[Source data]
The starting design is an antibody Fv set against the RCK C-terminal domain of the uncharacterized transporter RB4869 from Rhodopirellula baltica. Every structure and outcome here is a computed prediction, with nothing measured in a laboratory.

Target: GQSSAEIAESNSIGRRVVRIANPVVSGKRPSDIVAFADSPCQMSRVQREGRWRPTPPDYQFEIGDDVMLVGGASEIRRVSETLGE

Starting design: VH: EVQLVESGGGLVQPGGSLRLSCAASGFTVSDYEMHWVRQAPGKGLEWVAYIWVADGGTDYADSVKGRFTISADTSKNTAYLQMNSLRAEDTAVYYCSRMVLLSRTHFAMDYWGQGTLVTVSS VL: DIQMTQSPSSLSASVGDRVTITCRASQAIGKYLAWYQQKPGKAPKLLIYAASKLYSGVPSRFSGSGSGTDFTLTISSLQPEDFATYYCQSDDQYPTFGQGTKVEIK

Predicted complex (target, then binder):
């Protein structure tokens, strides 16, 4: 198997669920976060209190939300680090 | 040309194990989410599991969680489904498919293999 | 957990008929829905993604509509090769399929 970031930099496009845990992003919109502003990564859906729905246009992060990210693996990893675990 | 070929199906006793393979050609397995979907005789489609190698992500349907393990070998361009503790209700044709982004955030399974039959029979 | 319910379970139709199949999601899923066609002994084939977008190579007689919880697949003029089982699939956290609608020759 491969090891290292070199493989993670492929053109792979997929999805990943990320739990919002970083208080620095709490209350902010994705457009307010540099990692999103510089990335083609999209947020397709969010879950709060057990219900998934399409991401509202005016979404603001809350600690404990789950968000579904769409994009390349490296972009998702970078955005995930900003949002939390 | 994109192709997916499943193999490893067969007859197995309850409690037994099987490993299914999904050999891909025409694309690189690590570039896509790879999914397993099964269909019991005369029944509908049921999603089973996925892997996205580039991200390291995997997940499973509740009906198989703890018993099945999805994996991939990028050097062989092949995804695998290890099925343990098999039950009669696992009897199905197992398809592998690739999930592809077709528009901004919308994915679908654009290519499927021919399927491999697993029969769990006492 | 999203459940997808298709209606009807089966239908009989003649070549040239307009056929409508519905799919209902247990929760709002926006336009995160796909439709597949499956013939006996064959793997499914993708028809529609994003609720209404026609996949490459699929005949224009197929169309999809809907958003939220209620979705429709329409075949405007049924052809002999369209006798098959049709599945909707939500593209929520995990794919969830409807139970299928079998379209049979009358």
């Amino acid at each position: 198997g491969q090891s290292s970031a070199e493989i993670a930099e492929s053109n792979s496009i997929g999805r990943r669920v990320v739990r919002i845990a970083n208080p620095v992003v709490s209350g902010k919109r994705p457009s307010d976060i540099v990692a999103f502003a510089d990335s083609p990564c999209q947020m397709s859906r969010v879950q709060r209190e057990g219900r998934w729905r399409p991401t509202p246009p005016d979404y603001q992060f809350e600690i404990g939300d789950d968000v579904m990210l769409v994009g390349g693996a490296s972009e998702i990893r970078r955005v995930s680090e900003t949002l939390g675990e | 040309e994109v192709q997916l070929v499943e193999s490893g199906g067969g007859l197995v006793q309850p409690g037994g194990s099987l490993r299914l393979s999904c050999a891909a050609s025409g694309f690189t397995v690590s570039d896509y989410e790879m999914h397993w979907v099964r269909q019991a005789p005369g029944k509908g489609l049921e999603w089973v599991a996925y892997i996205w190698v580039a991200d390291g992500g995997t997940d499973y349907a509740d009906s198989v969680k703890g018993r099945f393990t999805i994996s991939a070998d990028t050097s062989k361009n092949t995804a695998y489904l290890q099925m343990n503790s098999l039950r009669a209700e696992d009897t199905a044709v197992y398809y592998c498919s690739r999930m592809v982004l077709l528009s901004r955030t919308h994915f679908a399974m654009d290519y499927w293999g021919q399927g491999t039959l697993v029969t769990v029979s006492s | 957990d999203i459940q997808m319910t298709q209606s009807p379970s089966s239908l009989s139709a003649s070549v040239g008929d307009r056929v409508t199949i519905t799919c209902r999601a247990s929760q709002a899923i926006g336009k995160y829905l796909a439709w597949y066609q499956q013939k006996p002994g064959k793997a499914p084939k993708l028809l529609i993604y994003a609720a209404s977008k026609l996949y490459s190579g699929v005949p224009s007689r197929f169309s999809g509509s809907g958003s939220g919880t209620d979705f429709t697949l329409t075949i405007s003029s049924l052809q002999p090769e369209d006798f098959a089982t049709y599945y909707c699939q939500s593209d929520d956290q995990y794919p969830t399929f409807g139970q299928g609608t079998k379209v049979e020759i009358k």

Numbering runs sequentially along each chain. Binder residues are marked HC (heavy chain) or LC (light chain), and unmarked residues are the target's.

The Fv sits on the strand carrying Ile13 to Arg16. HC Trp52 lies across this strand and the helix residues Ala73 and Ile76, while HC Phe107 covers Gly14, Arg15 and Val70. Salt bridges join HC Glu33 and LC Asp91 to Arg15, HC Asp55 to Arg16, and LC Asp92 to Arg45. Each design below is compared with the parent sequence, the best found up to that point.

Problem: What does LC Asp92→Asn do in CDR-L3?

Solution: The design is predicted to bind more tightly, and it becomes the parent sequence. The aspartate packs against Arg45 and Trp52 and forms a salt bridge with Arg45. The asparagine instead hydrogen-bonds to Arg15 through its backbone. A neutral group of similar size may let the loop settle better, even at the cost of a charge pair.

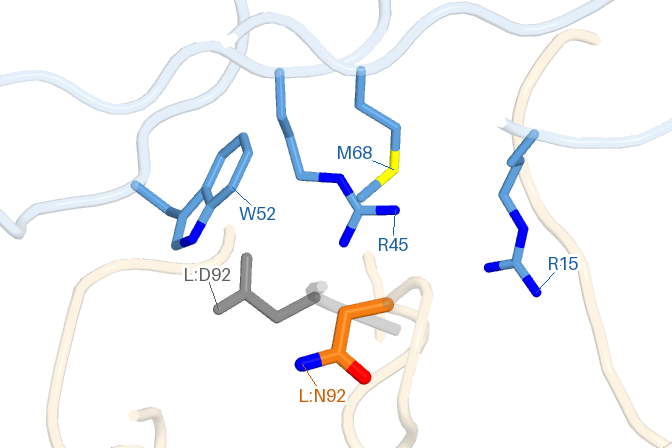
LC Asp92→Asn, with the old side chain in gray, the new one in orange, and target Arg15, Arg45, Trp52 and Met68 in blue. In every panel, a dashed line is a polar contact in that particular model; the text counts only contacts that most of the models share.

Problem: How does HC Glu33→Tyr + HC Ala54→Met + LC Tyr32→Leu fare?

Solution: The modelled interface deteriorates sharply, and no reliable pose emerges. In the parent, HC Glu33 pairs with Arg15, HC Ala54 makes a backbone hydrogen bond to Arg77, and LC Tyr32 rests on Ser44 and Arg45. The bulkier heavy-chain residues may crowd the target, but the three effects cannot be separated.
...
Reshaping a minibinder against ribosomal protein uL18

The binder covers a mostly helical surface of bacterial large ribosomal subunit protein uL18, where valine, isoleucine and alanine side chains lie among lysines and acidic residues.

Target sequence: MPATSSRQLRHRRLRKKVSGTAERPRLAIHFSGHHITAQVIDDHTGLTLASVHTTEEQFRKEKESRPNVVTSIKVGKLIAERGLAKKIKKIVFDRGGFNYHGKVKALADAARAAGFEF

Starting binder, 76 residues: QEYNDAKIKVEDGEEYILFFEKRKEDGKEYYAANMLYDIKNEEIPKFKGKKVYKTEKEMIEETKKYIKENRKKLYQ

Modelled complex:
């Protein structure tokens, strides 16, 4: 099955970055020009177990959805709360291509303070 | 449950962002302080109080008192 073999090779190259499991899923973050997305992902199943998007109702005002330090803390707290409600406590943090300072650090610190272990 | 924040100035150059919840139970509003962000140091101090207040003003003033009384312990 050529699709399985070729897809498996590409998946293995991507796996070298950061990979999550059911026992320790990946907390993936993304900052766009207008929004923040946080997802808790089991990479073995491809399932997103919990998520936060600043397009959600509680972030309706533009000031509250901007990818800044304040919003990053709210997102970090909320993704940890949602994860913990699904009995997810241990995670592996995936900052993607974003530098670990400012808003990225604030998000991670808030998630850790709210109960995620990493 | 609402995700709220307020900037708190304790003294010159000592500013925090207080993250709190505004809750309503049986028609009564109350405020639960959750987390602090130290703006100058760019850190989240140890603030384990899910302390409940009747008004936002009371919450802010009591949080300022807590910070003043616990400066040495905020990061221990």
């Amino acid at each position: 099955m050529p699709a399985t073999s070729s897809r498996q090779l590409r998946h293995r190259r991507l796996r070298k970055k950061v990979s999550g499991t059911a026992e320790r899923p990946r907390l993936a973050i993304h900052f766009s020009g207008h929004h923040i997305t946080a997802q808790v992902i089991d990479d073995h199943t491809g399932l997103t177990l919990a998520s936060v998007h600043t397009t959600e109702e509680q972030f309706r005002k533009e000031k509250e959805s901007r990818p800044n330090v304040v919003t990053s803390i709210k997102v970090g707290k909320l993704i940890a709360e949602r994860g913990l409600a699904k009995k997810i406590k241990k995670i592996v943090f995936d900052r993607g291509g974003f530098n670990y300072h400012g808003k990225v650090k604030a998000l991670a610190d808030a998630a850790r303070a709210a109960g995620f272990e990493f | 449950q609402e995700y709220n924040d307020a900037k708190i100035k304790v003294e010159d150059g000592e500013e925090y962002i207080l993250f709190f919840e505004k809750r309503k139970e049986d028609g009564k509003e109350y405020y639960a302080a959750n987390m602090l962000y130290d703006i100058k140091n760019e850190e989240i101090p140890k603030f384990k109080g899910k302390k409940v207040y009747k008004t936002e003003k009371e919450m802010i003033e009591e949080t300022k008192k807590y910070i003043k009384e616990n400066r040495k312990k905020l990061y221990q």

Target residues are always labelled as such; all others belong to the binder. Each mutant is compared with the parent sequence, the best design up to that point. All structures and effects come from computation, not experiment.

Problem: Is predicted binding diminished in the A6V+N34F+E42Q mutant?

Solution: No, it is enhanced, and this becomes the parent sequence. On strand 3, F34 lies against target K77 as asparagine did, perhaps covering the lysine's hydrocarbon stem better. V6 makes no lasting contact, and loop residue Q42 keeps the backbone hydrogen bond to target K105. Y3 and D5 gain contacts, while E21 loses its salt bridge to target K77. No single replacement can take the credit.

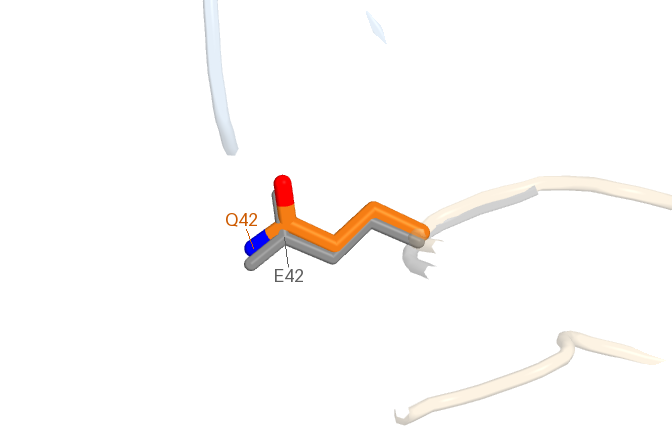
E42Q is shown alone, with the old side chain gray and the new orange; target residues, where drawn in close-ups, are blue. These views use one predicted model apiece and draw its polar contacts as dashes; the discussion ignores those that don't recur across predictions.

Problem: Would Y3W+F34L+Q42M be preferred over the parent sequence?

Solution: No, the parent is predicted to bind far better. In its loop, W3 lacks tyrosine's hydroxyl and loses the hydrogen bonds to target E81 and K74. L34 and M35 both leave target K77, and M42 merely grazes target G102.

• [What you should do]:
Print nothing but the lines above starting with the line that contains "Solution: No, it" and going on through the line that contains "Solution: No, the". Leave out the pictures.

• [Output for this task]:
Solution: No, it is enhanced, and this becomes the parent sequence. On strand 3, F34 lies against target K77 as asparagine did, perhaps covering the lysine's hydrocarbon stem better. V6 makes no lasting contact, and loop residue Q42 keeps the backbone hydrogen bond to target K105. Y3 and D5 gain contacts, while E21 loses its salt bridge to target K77. No single replacement can take the credit.

E42Q is shown alone, with the old side chain gray and the new orange; target residues, where drawn in close-ups, are blue. These views use one predicted model apiece and draw its polar contacts as dashes; the discussion ignores those that don't recur across predictions.

Problem: Would Y3W+F34L+Q42M be preferred over the parent sequence?

Solution: No, the parent is predicted to bind far better. In its loop, W3 lacks tyrosine's hydroxyl and loses the hydrogen bonds to target E81 and K74. L34 and M35 both leave target K77, and M42 merely grazes target G102.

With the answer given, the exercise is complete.